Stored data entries
━━━━
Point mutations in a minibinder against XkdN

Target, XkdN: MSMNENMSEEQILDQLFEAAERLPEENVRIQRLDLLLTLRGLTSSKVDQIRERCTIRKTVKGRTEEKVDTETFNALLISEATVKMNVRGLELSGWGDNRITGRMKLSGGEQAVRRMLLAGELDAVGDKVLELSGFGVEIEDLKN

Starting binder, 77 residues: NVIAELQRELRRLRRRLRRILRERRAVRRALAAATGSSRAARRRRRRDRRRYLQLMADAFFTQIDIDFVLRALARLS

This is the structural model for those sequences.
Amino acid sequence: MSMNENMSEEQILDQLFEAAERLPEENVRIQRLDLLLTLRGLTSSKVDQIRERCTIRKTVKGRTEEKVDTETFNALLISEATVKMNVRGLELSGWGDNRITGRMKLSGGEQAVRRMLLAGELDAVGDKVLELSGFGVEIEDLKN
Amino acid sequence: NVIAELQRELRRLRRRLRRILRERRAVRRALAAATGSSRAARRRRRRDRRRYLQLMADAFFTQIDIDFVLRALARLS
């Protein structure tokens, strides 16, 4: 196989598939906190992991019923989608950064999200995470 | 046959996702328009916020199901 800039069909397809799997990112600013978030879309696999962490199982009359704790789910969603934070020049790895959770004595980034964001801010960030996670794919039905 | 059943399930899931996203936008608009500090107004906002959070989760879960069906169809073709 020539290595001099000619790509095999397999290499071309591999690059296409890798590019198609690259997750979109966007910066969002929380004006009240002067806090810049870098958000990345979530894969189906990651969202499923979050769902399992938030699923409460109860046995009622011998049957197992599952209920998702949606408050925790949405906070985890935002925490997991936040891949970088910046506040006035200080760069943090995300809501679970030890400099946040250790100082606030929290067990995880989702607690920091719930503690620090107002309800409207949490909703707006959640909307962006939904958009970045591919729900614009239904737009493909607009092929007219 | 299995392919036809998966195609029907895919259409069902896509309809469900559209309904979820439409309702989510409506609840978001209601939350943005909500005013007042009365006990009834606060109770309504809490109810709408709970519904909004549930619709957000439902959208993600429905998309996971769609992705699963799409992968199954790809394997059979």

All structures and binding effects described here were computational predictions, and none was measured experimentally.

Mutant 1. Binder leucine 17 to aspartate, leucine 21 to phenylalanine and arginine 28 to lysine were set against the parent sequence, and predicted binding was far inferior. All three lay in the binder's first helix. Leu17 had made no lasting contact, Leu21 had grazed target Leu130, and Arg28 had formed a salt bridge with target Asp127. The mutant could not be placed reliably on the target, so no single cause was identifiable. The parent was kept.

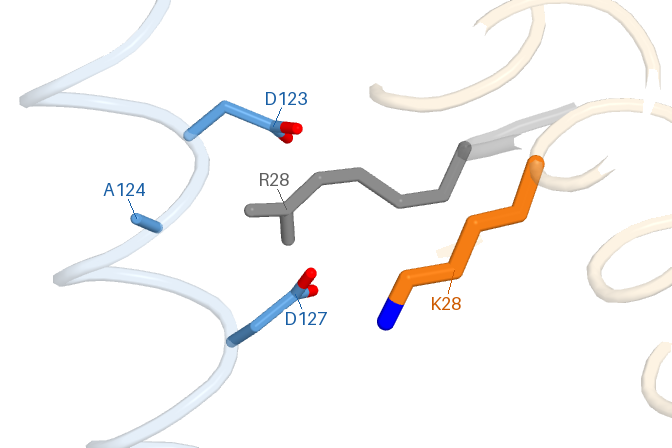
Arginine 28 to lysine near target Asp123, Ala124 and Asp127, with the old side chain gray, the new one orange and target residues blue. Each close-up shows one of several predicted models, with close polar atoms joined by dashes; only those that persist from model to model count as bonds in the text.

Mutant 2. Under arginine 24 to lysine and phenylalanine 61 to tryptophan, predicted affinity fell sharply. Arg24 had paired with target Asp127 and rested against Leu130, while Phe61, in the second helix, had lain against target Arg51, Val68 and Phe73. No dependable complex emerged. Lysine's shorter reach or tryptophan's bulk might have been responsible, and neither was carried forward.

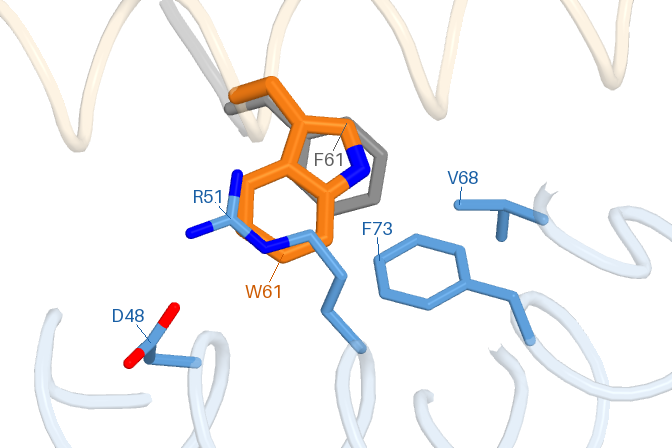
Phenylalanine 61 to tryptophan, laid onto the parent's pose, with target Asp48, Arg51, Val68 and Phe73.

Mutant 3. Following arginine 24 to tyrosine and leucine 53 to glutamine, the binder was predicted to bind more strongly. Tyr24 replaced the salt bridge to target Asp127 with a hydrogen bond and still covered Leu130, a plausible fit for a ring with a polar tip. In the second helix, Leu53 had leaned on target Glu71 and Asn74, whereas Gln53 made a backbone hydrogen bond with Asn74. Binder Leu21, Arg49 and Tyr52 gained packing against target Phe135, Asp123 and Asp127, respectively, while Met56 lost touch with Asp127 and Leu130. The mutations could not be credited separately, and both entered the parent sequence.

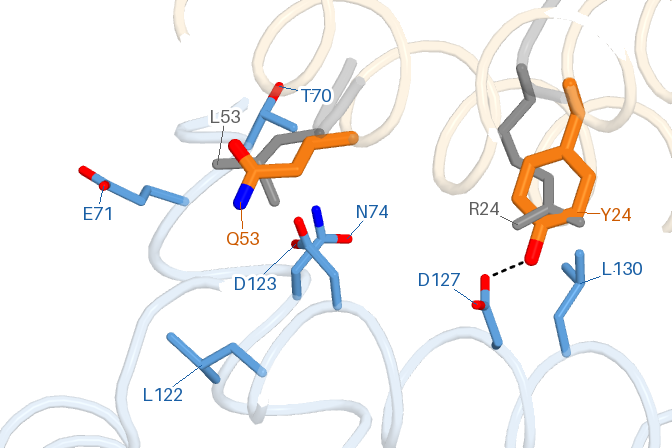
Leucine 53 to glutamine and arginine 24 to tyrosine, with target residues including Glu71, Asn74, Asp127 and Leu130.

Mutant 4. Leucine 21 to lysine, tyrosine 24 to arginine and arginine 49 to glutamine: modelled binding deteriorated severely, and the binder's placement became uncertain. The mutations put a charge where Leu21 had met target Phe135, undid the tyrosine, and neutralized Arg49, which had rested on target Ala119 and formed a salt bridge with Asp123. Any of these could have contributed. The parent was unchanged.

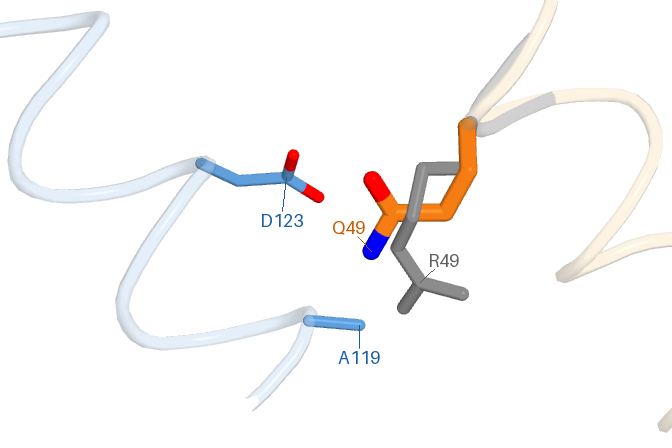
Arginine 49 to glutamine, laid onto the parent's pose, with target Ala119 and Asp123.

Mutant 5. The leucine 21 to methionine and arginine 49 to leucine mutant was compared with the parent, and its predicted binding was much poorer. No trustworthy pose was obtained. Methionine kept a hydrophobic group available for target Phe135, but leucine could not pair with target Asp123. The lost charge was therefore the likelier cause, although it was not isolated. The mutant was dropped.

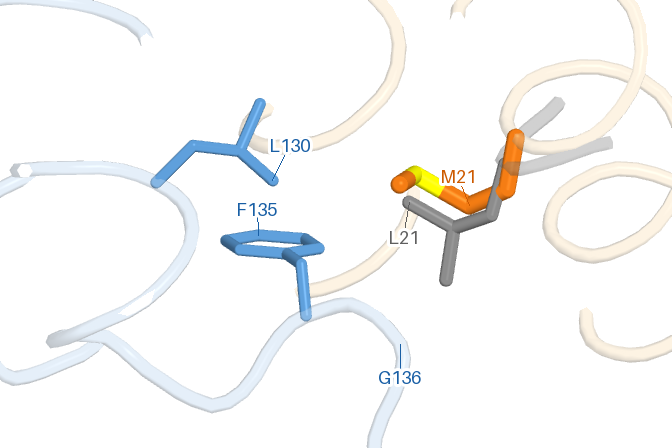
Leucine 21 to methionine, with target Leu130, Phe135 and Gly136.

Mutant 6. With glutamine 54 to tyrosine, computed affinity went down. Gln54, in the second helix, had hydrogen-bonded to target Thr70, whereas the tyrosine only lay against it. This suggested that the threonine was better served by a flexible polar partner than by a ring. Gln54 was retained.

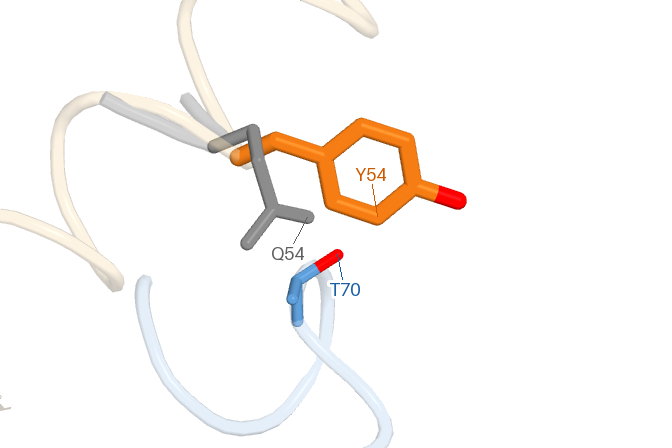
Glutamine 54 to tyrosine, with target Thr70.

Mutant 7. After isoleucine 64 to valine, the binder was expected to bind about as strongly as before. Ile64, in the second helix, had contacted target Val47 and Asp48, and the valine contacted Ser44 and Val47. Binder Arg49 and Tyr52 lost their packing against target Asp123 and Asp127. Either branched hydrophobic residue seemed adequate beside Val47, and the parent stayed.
━━━━
> How to complete this task
Looking at the entries above, copy out every line in which "Amino" occurs.

> Answer section
Amino acid sequence: MSMNENMSEEQILDQLFEAAERLPEENVRIQRLDLLLTLRGLTSSKVDQIRERCTIRKTVKGRTEEKVDTETFNALLISEATVKMNVRGLELSGWGDNRITGRMKLSGGEQAVRRMLLAGELDAVGDKVLELSGFGVEIEDLKN
Amino acid sequence: NVIAELQRELRRLRRRLRRILRERRAVRRALAAATGSSRAARRRRRRDRRRYLQLMADAFFTQIDIDFVLRALARLS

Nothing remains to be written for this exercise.